Die Stadtverwaltung betont, sie knüpfe mit der Regelung an die «positiven Erfahrungen» früherer Fussball-Grossanlässe an. Gleichzeitig hat sie die Ausnahmen klar begrenzt: Bildschirme und Projektionsflächen dürfen eine Diagonale von weniger als drei Metern nicht überschreiten. Zusätzliche Aussenflächen, Zelte oder Überdachungen sind nicht bewilligt.

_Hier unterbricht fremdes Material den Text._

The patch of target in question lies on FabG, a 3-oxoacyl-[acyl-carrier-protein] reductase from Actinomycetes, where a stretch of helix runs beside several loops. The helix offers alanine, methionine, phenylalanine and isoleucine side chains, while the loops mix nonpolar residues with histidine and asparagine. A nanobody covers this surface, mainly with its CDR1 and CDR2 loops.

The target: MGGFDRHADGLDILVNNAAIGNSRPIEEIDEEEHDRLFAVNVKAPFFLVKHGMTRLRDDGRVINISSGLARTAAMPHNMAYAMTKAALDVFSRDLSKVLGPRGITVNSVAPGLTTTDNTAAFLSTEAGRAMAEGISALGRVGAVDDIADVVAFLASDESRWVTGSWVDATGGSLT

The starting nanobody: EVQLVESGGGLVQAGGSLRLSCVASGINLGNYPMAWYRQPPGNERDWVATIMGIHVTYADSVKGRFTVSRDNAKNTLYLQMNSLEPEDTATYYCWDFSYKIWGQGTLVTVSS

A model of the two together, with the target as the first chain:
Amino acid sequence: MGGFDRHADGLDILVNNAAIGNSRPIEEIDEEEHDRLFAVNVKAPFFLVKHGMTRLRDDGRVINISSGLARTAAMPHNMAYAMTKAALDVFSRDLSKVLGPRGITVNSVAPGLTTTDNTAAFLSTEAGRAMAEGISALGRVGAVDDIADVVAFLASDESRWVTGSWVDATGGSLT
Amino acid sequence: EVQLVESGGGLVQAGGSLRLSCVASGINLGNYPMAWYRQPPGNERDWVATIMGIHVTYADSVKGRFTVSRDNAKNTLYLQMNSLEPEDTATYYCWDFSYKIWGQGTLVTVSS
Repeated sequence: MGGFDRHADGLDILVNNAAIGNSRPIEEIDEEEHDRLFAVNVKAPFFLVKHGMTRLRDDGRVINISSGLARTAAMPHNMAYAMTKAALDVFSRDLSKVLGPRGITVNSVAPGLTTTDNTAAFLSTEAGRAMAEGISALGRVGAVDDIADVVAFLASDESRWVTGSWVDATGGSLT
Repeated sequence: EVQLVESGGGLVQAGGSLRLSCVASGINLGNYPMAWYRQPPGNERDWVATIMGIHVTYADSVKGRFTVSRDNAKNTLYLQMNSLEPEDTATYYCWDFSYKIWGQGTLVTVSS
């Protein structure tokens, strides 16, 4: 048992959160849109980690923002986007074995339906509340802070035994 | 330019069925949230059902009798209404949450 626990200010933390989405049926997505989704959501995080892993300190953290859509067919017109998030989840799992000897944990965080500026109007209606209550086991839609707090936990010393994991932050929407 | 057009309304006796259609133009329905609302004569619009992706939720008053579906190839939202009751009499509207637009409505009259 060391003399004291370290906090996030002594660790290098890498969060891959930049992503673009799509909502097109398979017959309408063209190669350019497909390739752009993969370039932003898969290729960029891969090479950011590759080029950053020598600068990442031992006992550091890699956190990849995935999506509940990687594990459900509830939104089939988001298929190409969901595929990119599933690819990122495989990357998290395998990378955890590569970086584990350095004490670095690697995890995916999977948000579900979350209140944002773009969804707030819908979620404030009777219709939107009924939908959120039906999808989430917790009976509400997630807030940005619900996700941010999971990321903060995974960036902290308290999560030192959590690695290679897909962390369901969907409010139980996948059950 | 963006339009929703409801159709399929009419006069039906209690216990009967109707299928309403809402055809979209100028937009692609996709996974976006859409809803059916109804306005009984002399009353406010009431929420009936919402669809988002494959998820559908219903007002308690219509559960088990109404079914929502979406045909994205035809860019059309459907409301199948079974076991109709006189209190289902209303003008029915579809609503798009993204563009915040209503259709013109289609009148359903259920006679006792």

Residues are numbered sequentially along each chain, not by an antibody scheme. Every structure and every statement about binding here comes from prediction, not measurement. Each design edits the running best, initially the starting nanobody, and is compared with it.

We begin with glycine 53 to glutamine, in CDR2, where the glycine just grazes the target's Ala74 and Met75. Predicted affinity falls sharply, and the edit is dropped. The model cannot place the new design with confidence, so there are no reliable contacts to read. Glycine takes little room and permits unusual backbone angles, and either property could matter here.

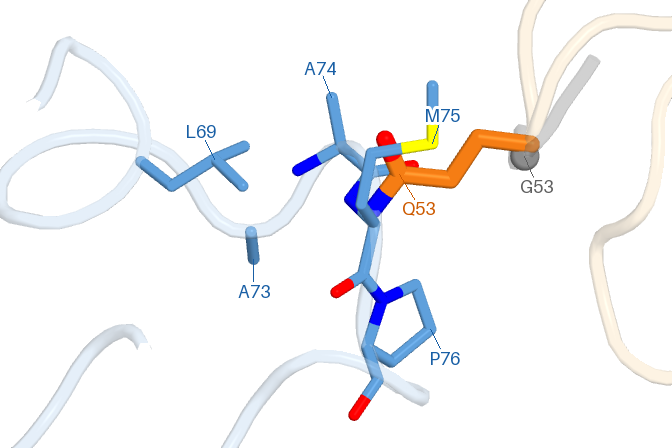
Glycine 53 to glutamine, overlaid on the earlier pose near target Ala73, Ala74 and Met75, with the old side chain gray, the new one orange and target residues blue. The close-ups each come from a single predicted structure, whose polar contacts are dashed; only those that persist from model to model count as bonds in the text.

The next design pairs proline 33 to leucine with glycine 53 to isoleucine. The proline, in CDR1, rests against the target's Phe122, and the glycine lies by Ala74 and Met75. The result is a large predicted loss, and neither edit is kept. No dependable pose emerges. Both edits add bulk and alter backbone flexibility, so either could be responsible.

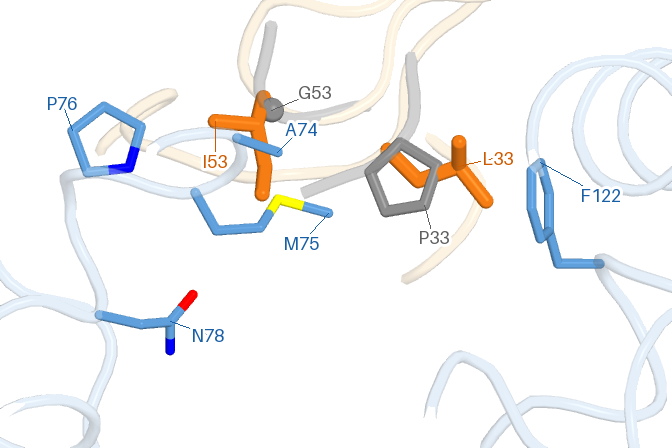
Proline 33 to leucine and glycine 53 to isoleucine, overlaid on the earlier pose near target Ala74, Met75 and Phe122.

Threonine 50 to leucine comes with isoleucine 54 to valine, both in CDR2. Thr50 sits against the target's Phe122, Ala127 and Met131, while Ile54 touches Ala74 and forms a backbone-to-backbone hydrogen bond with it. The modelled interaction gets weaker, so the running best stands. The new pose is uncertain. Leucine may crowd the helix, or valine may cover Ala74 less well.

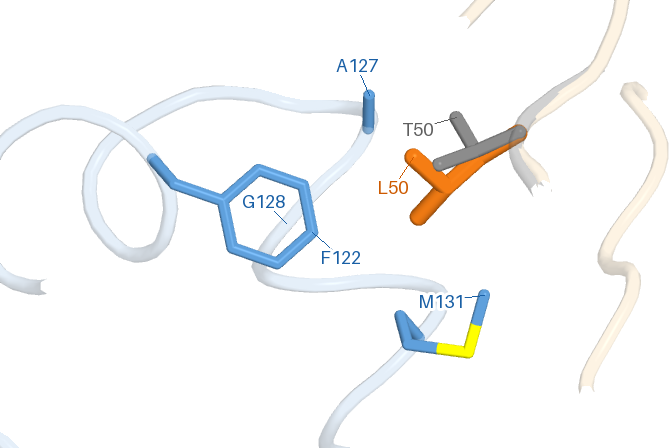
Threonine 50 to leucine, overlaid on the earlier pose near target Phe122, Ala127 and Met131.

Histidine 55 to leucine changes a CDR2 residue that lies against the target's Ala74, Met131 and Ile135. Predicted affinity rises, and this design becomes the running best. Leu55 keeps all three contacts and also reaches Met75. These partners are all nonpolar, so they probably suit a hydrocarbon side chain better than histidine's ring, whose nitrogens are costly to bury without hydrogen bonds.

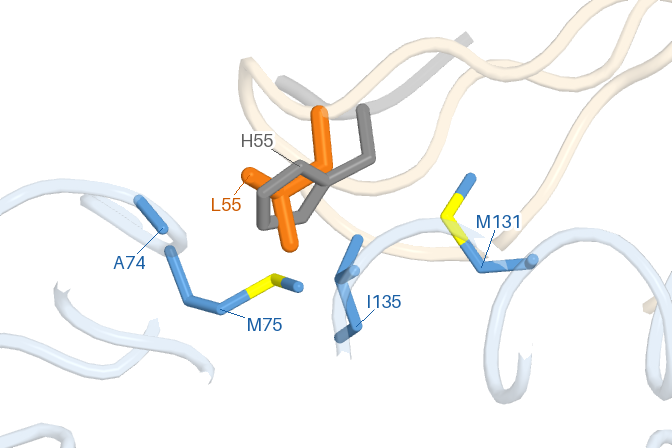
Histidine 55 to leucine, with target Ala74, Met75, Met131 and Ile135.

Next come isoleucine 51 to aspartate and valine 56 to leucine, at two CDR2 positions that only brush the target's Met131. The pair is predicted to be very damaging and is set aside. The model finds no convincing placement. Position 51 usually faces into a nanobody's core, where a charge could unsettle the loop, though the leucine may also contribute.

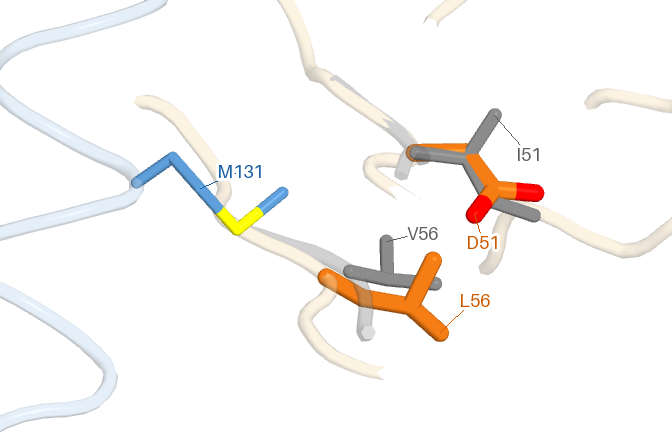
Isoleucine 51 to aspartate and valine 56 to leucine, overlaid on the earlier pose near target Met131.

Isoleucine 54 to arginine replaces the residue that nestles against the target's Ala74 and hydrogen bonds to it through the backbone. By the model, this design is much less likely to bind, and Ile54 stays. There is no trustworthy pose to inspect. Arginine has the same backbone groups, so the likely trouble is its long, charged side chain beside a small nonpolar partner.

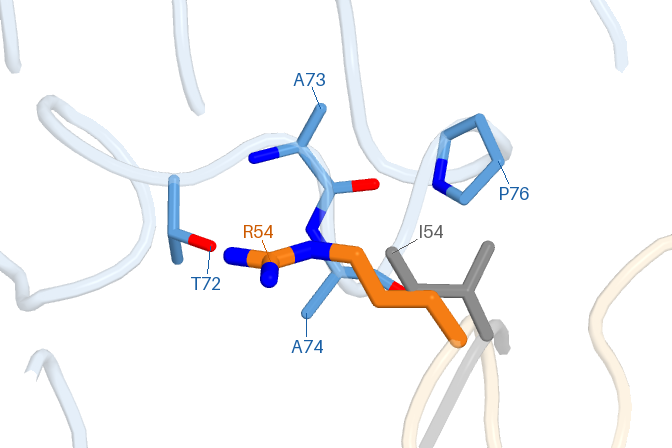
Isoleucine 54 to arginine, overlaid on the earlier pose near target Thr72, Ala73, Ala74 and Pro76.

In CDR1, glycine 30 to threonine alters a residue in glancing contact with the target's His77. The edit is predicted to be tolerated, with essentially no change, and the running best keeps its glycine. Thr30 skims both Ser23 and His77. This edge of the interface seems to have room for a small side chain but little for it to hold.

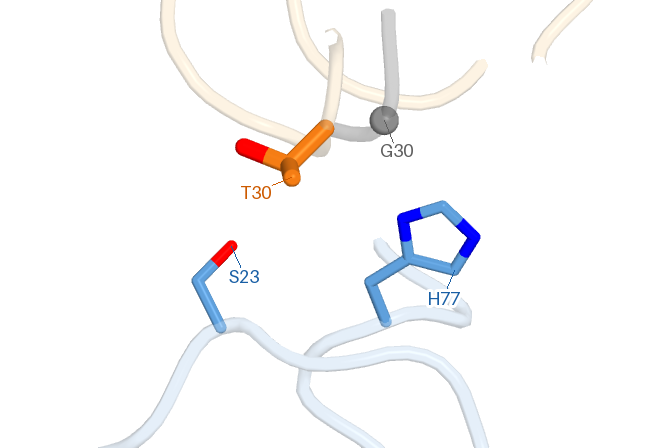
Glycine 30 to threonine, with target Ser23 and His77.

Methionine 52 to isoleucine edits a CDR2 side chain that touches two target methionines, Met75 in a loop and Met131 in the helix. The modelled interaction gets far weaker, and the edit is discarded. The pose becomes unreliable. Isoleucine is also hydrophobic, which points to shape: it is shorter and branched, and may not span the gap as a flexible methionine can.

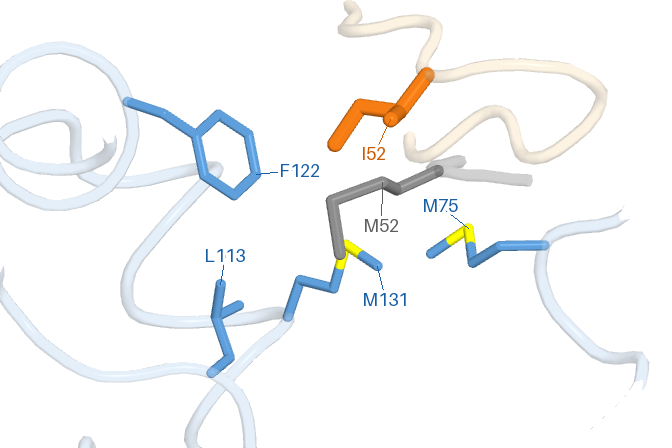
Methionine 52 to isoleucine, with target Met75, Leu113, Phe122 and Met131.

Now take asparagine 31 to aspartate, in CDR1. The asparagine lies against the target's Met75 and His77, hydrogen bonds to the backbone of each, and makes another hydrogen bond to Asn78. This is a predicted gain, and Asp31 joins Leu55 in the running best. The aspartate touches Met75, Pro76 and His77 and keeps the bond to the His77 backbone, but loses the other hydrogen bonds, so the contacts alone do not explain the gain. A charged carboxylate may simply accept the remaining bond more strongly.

- Erlaubt: Tonübertragungen in bestehenden Aussenbereichen und Innenräumen
- Erlaubt: Bildschirme/Projektionen mit < 3 m Diagonale
- Nicht erlaubt: Erweiterung der Aussenflächen, Zelte oder Überdachungen
Für Gäste und Anwohnende bedeutet die Ausnahmeregelung konkret: Es ist mit einer erhöhten Betriebsamkeit in den Gastgewerbe-Aussenbereichen in der Innenstadt zu rechnen. Der nächtliche Lärmpegel kann lokal ansteigen, insbesondere in den Bereichen mit Gartenwirtschaften und Strassencafés. Wer in der Nacht Ruhe sucht, sollte dies bei seiner Planung berücksichtigen.
| Aspekt | Regelung |
|---|---|
| Datum/Zeit | Nacht von Samstag auf Sonntag, Spielbeginn 3:00 Uhr |
| Orte | Bestehende Gartenwirtschaften, Strassencafés, Innenräume |
| Bildschirmgrösse | < 3 m Diagonale |
| Nicht erlaubt | Zusätzliche Aussenflächen, Zelte, Überdachungen |
Gastrobetriebe, die die Ausnahme nutzen möchten, müssen sich an diese Vorgaben halten. Für Veranstalter und Betriebe ist es ratsam, im Vorfeld die Betriebs- und Sicherheitskonzepte zu prüfen und die Nachbarschaft zu informieren, um Konflikte zu vermeiden. Behördenbehördliche Kontrollen sind möglich, falls die Vorgaben nicht eingehalten werden.
Für die Bevölkerung bleibt wichtig: Diese Regelung ist eine einmalige Ausnahme für das Spiel und sollte nicht mit einer generellen Liberalisierung der Nachtbestimmungen verwechselt werden. Bewohnerinnen und Bewohner, die von Lärm betroffen sind, haben wie immer die Möglichkeit, sich bei den zuständigen Stellen zu melden.